ただちに上がった5機のヴォンヴィクス戦闘機だが、そこへ爆撃を終えた暴風が突っ込んできた。
暴風の原型であるF4Uコルセアは、戦闘機である。爆弾を積み、対地・対艦攻撃も可能な戦闘爆撃機だが、本職は敵戦闘機を落とすことにある。
プラット&ホイットニー、ダブルワスプ2000馬力エンジンが唸る。加速も凄まじく伸びてくる暴風は、一挙にヴォンヴィクスの懐に飛び込んだ。両翼の12.7ミリ機関銃が弾幕を形成、計六丁の猛撃を浴びて火を噴く異世界帝国戦闘機。

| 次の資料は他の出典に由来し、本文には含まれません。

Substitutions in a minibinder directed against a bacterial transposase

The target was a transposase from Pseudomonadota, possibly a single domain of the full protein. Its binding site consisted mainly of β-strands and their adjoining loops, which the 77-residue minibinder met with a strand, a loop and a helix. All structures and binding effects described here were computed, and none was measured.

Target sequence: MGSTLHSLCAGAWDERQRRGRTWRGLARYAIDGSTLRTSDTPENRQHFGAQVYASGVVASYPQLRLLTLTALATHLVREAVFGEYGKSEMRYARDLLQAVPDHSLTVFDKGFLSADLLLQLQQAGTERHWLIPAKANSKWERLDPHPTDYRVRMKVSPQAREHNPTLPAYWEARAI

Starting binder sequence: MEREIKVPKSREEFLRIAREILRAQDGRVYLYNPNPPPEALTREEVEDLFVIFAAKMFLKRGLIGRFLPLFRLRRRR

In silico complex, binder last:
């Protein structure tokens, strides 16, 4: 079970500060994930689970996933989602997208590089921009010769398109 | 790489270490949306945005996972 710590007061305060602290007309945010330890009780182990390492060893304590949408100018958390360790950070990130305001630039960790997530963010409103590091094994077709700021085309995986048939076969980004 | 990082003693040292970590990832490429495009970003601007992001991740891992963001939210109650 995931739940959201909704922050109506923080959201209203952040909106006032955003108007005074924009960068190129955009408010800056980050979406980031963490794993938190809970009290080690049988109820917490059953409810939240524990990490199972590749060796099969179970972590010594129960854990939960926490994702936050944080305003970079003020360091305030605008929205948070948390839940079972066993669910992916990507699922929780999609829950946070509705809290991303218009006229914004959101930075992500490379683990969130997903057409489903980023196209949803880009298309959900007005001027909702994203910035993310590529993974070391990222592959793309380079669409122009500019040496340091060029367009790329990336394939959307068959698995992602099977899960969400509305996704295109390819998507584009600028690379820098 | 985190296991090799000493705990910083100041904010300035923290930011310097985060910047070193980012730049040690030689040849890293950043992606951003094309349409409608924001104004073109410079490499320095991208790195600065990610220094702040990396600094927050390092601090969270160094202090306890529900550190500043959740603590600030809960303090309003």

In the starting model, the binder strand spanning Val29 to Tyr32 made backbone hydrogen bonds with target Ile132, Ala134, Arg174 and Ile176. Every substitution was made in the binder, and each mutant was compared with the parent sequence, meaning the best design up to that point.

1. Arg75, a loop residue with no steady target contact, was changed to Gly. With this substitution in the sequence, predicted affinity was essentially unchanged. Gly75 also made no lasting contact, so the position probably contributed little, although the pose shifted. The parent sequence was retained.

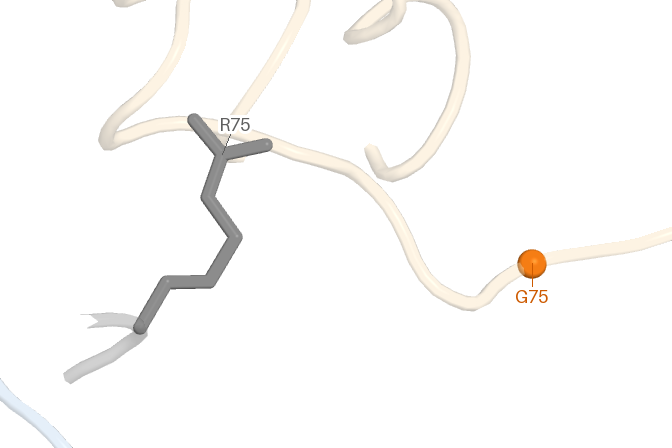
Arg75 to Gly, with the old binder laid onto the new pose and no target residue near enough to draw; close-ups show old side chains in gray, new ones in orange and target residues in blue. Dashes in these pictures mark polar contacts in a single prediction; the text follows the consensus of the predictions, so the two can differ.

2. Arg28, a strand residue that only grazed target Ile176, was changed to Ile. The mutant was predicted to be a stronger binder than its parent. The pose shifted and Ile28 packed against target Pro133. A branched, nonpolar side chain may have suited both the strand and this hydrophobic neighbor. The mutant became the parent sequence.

迎撃機が上がったのも束の間、イルバ飛行場では、次の迎撃機を上げるためにパイロットたちがそれぞれの機体へ走る。最初の警報を聞き、慌ててパイロットスーツをまとった異世界人たちだったが、駐機されている機体へと辿り着く前に、新たな日本機が飛行場に差し掛かった。
九六式陸上攻撃機。一式陸上攻撃機の前に採用されていた中型攻撃機である。
完成当時は、九六式艦上戦闘機と並び、日本の航空技術が世界に追いついたと自負された機体であったが、すでに旧式なのは事実。

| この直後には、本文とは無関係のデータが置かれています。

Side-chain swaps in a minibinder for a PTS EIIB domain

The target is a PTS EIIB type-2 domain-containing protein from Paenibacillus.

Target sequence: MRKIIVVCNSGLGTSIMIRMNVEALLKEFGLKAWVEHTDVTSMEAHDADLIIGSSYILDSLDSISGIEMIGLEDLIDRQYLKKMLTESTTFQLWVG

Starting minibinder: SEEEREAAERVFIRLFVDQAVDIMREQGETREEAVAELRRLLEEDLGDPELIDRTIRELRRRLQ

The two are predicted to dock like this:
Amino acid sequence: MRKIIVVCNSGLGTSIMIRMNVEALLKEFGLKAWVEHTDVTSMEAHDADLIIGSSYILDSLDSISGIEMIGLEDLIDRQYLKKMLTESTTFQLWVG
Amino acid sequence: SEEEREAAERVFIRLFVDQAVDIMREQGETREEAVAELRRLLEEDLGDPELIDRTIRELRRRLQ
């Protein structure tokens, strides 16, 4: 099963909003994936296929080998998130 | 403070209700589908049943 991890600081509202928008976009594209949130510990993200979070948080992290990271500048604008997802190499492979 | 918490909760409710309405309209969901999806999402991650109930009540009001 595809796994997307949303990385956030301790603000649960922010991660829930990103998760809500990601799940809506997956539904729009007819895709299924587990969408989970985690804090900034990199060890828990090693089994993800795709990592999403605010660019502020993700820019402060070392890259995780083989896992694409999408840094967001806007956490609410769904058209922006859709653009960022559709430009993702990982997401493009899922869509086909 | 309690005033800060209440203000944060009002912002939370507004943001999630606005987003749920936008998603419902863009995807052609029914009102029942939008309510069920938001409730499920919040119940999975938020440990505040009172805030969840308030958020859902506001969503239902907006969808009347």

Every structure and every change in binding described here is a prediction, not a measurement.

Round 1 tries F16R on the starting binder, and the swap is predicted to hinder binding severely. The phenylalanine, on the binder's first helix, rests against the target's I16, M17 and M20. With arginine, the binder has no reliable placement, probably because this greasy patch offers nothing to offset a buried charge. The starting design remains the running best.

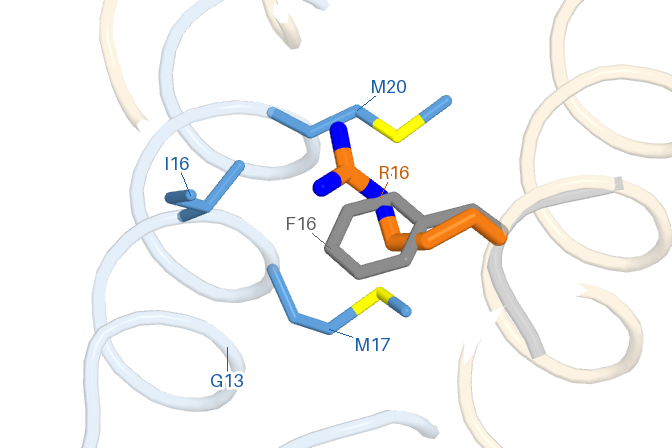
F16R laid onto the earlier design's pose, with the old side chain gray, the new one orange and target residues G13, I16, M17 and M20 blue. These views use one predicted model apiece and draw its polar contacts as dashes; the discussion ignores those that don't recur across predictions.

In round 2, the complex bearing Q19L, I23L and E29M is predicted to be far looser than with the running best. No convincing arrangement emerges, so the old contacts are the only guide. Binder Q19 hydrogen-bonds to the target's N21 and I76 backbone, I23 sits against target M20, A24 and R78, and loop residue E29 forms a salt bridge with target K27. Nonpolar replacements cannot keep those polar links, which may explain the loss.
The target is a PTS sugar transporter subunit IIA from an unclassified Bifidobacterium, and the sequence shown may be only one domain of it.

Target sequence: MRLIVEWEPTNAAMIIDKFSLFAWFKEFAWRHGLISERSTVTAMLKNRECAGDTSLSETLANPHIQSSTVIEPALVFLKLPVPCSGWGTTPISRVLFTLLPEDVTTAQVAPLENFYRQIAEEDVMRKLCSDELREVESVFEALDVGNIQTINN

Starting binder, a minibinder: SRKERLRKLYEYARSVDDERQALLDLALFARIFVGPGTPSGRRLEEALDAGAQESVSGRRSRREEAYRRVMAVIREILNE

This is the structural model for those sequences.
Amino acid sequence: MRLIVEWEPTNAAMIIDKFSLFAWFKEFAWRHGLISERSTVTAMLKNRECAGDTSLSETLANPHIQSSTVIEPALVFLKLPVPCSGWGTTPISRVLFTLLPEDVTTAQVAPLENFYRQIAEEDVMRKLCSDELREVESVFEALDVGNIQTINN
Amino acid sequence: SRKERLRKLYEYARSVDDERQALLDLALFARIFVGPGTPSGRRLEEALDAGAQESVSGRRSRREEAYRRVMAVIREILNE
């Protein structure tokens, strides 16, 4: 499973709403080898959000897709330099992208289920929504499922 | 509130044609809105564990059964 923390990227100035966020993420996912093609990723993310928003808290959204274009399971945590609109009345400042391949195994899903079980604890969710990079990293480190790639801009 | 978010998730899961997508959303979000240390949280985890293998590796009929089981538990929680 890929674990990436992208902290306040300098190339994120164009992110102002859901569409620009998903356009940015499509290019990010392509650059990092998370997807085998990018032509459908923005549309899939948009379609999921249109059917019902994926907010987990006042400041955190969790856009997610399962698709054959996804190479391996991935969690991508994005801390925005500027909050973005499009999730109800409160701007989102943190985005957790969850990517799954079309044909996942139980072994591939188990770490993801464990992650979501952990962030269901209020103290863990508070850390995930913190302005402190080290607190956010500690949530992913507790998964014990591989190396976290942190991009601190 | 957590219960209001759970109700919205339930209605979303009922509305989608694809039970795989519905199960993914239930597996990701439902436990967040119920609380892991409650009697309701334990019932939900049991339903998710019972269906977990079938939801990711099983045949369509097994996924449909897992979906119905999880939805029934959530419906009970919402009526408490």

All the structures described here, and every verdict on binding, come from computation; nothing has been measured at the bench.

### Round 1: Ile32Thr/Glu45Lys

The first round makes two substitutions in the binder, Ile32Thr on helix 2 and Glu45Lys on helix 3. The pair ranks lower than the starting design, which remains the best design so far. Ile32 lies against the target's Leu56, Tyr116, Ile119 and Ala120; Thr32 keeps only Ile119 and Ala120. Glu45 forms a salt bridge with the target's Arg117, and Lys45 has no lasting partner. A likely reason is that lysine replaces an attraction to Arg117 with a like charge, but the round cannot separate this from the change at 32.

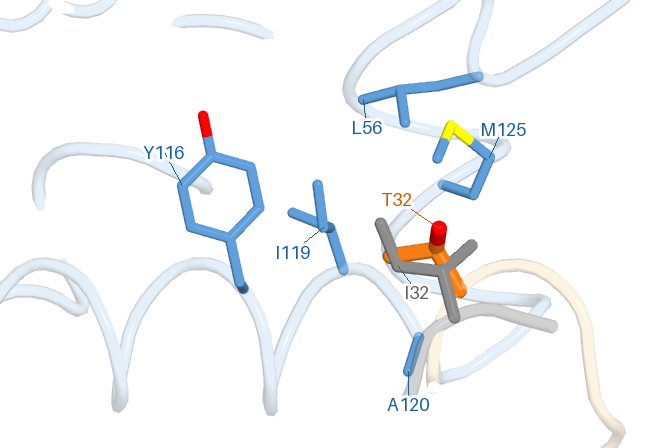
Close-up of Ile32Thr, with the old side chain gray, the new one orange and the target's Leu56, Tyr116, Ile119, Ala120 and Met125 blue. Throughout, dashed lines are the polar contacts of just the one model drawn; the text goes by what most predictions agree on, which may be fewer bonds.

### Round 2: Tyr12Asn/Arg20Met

より新型の一式陸攻が主力となるにつれ、輸送機仕様に改造されたり、練習航空隊の機として活用や、対潜警戒機などの後方任務などに活用されていた。
が、日本海軍の搭乗員不足の都合から、陸上攻撃機系統の縮小傾向が重なり、練習航空隊用の九六式陸攻も、別任務への割り当てがなされることになった。
そこに目をつけたのが、新設された第三航空艦隊である。T計画支援航空艦隊として、戦力を欲していた三航艦は、この割り当てが決まるまでの隙間をついて、30機前後の九六式陸攻の調達に成功。魔技研と武本重工の協力のもと、近代化と改造を施した。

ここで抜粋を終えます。